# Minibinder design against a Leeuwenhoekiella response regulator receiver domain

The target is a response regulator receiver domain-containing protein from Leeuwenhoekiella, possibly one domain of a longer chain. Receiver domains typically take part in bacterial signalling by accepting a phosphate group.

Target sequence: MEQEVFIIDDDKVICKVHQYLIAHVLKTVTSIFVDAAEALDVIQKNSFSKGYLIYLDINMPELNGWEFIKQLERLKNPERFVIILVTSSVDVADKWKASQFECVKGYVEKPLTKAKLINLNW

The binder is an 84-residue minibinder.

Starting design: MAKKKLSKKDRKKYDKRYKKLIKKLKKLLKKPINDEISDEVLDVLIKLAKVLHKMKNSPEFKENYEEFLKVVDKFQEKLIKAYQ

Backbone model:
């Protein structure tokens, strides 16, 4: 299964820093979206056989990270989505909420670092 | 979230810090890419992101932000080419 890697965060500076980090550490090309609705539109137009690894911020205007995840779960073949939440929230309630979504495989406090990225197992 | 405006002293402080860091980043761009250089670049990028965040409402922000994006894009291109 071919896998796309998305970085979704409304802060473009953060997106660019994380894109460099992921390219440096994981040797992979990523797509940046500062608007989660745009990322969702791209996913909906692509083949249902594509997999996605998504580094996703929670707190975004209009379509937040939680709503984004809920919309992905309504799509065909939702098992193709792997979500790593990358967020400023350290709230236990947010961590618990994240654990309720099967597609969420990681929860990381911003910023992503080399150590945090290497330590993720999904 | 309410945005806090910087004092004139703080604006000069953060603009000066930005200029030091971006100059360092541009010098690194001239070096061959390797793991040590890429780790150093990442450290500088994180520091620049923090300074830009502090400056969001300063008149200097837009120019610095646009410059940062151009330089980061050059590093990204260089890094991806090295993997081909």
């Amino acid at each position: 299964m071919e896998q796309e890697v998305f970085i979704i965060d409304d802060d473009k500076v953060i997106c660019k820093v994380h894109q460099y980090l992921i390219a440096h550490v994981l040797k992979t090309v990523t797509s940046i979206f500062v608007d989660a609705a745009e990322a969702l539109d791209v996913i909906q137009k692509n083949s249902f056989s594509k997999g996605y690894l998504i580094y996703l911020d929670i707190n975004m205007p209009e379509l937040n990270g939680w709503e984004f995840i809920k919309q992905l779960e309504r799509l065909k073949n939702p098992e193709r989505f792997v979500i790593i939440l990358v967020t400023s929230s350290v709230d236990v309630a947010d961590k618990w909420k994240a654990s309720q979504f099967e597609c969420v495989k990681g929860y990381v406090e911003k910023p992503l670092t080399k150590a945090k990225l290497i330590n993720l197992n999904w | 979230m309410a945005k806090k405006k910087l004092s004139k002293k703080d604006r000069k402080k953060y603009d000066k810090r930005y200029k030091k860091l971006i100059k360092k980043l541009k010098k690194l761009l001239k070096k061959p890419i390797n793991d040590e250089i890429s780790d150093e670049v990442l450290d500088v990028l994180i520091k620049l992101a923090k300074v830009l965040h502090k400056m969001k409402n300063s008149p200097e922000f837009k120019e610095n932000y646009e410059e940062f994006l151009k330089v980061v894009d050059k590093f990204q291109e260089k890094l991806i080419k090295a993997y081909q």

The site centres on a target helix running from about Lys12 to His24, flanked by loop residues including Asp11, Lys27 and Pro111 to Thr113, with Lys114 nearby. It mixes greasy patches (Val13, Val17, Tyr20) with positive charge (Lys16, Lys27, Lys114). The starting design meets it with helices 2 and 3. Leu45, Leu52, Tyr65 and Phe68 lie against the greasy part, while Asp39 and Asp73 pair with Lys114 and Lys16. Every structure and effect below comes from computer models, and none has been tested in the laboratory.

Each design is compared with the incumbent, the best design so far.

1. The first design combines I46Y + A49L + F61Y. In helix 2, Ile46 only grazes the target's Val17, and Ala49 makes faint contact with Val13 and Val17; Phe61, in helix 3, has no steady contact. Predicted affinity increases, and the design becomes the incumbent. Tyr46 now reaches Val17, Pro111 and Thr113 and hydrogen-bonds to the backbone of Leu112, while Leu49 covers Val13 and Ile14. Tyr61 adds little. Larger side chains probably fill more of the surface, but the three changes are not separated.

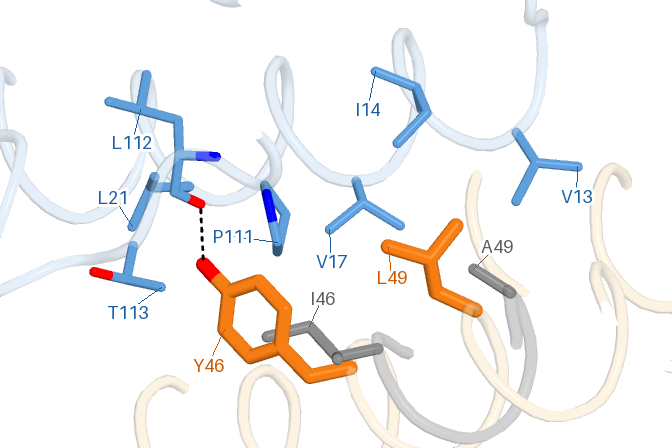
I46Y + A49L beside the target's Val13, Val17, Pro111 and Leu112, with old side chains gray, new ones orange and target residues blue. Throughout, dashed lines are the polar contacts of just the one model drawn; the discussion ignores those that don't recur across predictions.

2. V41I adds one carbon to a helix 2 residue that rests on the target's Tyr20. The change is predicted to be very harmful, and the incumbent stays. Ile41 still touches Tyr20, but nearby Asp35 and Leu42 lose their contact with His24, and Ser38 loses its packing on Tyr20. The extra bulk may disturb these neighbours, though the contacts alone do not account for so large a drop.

**Task brief**. Please copy only the lines between the first line of the entries and the line with "The target is", keeping those two end lines as well, exactly as written.

**Task response**.
# Minibinder design against a Leeuwenhoekiella response regulator receiver domain

The target is a response regulator receiver domain-containing protein from Leeuwenhoekiella, possibly one domain of a longer chain. Receiver domains typically take part in bacterial signalling by accepting a phosphate group.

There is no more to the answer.